──────── RECORD EXCERPTS

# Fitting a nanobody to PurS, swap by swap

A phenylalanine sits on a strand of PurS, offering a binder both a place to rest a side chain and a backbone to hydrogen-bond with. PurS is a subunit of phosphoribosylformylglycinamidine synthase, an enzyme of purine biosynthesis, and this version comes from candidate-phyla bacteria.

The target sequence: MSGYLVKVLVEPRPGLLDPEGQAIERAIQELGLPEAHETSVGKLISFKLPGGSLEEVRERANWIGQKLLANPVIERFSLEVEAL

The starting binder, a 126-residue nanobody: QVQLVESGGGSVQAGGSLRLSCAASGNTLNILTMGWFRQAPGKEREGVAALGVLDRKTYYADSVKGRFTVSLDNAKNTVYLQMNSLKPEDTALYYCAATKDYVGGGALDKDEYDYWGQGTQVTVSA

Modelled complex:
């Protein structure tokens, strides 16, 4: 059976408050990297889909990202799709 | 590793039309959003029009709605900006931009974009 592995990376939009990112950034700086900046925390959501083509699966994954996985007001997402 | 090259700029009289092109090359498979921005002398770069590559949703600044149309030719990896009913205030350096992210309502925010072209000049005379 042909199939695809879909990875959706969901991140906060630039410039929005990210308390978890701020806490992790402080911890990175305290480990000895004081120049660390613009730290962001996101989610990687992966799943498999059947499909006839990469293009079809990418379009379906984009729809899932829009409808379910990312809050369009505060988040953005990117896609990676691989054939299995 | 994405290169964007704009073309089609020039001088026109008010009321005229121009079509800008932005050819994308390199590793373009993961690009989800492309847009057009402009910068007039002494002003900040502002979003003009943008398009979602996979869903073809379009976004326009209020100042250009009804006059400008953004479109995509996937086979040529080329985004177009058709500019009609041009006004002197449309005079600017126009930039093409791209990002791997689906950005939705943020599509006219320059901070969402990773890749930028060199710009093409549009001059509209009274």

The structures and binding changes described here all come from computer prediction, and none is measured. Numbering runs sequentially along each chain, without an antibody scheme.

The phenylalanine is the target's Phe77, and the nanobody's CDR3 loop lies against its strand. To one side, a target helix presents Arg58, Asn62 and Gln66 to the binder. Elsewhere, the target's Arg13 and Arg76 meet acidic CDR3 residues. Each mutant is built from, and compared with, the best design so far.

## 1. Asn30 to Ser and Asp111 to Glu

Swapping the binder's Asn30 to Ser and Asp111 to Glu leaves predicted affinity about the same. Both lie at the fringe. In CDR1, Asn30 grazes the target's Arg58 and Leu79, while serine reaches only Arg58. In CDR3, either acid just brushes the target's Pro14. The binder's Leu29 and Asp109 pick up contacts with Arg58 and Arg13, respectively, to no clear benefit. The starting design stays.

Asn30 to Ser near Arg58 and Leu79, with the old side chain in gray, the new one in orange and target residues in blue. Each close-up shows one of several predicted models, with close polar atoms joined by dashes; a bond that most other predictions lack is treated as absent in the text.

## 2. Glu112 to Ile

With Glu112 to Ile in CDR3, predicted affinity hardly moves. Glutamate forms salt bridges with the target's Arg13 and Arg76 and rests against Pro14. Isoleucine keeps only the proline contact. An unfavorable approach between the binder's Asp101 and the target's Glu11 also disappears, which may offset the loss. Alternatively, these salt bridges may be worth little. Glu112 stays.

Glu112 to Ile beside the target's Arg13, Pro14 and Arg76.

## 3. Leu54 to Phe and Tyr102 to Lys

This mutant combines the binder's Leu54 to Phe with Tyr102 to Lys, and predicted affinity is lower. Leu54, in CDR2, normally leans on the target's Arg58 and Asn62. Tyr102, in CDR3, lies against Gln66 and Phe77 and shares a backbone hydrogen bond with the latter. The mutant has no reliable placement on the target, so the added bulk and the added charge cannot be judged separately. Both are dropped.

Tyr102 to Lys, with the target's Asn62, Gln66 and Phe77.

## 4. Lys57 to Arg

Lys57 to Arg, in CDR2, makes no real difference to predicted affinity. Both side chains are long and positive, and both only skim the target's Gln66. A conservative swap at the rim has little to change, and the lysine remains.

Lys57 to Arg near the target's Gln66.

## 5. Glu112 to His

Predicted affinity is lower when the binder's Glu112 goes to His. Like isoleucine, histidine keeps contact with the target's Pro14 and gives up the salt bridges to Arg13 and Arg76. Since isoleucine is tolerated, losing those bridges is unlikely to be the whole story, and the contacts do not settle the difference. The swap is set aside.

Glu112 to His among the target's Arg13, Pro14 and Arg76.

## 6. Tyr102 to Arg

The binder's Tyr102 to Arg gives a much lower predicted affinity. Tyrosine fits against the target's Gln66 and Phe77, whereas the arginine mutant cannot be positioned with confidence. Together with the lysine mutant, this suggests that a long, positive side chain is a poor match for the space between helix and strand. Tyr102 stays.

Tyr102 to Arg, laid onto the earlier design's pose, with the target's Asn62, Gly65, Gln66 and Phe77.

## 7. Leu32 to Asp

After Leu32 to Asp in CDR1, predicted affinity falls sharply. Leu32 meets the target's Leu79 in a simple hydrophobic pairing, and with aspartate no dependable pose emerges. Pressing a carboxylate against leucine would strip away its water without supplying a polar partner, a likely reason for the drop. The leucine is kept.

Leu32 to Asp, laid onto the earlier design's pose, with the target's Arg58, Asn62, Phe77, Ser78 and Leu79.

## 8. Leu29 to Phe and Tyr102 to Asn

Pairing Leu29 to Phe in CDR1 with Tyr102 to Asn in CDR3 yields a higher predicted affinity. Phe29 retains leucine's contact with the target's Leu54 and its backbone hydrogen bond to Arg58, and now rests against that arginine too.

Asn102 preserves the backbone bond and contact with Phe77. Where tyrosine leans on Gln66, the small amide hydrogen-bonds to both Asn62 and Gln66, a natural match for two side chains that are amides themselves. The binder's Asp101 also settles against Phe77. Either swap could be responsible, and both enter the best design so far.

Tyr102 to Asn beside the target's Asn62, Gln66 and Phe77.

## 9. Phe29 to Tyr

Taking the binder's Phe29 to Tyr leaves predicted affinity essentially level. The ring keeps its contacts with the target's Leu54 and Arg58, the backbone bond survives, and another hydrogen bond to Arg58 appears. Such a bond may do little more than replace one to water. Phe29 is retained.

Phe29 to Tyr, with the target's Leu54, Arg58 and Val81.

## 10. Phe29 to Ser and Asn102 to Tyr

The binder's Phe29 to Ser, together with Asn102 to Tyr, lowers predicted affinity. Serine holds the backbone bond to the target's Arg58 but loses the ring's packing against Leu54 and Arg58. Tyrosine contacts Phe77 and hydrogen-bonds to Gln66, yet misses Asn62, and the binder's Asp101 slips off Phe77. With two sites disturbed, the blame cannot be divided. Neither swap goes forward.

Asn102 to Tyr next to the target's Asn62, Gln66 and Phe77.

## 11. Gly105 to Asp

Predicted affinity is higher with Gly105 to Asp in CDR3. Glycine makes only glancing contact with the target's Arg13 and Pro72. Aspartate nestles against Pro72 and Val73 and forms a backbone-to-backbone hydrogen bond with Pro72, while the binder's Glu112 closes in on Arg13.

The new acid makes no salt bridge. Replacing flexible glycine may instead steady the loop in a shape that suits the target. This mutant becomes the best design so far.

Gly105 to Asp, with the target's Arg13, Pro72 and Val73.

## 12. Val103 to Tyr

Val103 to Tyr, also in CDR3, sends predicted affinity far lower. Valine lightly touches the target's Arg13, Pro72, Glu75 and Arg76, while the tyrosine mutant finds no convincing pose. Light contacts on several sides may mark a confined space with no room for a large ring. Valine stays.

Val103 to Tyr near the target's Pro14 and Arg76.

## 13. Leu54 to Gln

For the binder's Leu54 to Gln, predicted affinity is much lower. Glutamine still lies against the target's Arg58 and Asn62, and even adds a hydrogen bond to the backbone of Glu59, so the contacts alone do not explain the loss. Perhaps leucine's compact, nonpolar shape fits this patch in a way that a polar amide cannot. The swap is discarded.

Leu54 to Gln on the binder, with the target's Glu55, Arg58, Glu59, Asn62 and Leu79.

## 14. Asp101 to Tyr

────────────────
──────── RECORD EXCERPTS

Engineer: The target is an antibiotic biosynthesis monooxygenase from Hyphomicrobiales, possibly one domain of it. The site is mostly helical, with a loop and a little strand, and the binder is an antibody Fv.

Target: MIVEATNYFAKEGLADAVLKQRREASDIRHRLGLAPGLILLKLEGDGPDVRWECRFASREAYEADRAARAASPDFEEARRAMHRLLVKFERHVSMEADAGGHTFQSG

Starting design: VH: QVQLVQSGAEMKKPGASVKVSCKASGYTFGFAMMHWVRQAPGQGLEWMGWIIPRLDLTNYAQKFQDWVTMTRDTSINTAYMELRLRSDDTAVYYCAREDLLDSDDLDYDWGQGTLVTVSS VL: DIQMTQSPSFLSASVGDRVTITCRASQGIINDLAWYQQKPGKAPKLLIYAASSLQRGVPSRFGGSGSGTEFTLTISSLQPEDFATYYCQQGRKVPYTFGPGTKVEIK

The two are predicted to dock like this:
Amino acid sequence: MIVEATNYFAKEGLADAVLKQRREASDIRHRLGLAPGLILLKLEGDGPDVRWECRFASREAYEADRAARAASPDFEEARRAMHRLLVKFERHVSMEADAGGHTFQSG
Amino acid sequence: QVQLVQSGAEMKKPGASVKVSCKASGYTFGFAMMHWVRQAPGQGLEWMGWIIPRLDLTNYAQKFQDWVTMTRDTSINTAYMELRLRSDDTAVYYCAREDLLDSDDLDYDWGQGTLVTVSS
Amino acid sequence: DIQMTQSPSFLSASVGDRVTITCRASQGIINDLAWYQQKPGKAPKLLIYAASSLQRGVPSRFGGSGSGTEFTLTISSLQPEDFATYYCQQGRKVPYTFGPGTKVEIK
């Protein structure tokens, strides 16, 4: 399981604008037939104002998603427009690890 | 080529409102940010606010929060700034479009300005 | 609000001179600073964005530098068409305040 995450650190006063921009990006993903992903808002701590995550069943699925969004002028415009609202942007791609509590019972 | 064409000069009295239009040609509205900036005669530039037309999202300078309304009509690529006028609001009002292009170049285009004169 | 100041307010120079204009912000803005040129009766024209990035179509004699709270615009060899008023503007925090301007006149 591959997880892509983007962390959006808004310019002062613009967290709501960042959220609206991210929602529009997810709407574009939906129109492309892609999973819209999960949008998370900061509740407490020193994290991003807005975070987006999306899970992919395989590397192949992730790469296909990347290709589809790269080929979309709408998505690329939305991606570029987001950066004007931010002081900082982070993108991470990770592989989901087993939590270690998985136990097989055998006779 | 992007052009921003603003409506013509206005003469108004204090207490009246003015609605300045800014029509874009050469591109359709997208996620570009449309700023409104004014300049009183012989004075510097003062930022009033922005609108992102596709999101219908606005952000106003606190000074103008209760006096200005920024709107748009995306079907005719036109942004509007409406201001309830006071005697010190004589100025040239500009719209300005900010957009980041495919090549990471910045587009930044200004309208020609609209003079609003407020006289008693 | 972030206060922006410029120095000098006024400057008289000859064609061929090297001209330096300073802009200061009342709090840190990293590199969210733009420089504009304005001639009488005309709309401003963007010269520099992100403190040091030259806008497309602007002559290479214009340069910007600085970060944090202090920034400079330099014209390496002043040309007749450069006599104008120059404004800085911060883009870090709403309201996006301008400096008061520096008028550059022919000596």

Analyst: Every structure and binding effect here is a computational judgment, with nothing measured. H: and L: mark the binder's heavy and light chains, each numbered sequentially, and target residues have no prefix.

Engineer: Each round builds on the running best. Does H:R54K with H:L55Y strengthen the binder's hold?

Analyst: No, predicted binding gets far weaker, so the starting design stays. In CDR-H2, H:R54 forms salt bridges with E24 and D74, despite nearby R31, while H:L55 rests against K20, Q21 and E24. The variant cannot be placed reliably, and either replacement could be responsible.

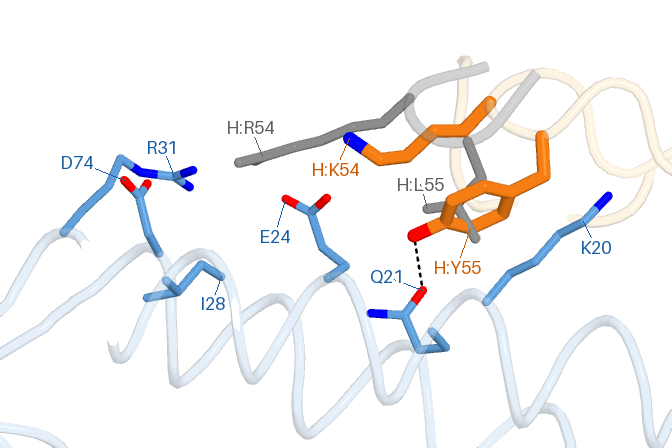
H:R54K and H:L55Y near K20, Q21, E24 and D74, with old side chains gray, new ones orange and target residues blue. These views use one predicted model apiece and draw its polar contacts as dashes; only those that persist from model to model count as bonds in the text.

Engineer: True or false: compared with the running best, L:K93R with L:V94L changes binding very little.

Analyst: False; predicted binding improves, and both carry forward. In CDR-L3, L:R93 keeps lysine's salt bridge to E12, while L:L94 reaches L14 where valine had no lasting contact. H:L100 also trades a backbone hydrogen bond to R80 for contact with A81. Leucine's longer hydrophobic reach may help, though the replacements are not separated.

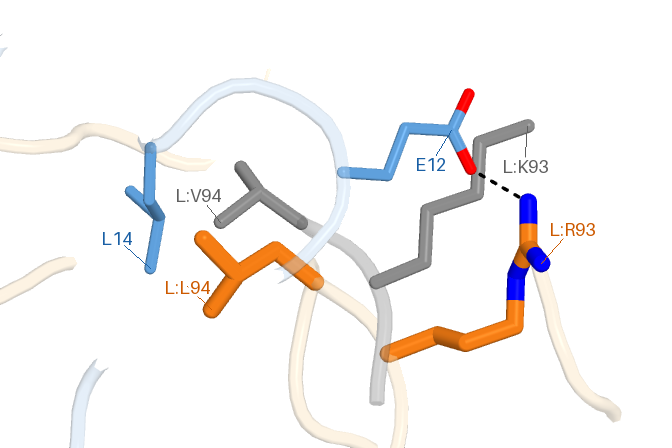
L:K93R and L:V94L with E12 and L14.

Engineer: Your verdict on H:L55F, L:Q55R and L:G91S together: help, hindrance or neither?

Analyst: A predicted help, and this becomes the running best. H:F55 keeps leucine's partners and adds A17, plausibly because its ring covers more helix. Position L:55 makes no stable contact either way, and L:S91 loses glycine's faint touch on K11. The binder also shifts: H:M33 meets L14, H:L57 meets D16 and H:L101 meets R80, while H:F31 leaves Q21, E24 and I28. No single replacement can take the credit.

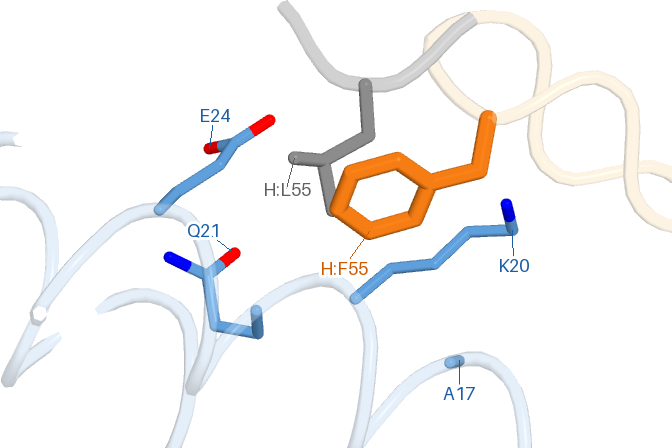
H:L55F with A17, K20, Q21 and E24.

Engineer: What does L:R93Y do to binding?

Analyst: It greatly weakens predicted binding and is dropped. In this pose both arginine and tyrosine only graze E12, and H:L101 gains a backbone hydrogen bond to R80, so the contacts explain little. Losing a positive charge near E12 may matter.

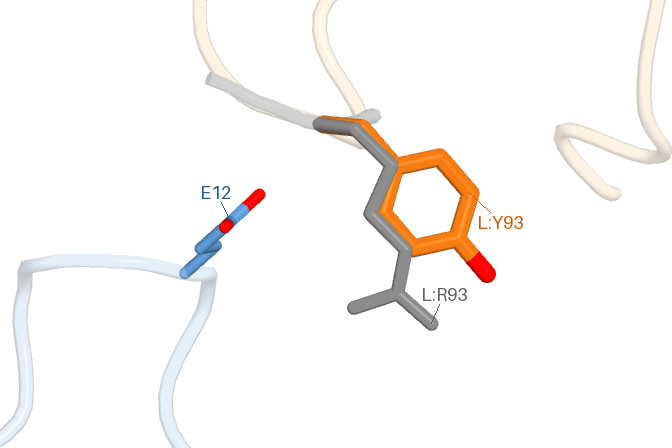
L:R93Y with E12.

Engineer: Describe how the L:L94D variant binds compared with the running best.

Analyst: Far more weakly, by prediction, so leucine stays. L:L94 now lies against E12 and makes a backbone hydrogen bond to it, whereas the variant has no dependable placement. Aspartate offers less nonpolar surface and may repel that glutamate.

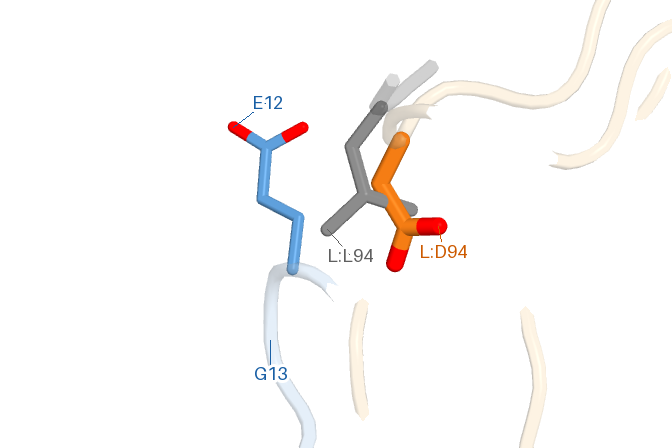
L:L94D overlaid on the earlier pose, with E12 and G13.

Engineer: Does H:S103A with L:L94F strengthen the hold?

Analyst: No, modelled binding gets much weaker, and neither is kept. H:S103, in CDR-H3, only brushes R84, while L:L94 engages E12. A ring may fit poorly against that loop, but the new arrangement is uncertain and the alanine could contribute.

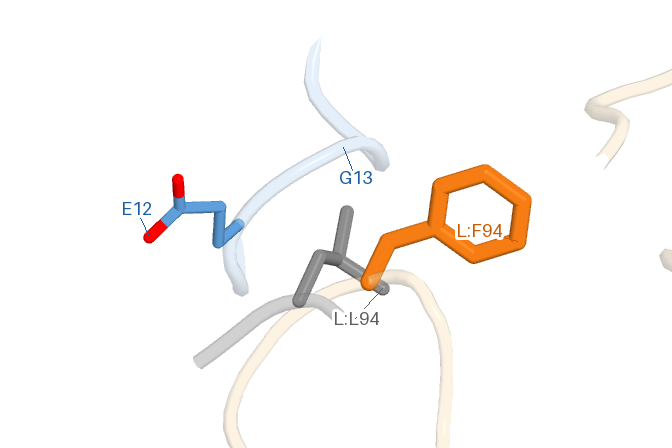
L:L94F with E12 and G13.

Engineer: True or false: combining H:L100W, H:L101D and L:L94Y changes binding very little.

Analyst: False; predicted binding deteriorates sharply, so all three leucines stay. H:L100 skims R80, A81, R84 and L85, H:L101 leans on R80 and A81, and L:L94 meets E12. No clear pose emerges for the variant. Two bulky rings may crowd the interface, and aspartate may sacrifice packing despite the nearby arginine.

────────────────

◆ **REQUIRED WORK**: Check each line of the listing above, and copy it if it contains the word "pose".

◆ **EXERCISE RESULT**:
Tyr102 to Arg, laid onto the earlier design's pose, with the target's Asn62, Gly65, Gln66 and Phe77.
After Leu32 to Asp in CDR1, predicted affinity falls sharply. Leu32 meets the target's Leu79 in a simple hydrophobic pairing, and with aspartate no dependable pose emerges. Pressing a carboxylate against leucine would strip away its water without supplying a polar partner, a likely reason for the drop. The leucine is kept.
Leu32 to Asp, laid onto the earlier design's pose, with the target's Arg58, Asn62, Phe77, Ser78 and Leu79.
Val103 to Tyr, also in CDR3, sends predicted affinity far lower. Valine lightly touches the target's Arg13, Pro72, Glu75 and Arg76, while the tyrosine mutant finds no convincing pose. Light contacts on several sides may mark a confined space with no room for a large ring. Valine stays.
Analyst: It greatly weakens predicted binding and is dropped. In this pose both arginine and tyrosine only graze E12, and H:L101 gains a backbone hydrogen bond to R80, so the contacts explain little. Losing a positive charge near E12 may matter.
L:L94D overlaid on the earlier pose, with E12 and G13.
Analyst: False; predicted binding deteriorates sharply, so all three leucines stay. H:L100 skims R80, A81, R84 and L85, H:L101 leans on R80 and A81, and L:L94 meets E12. No clear pose emerges for the variant. Two bulky rings may crowd the interface, and aspartate may sacrifice packing despite the nearby arginine.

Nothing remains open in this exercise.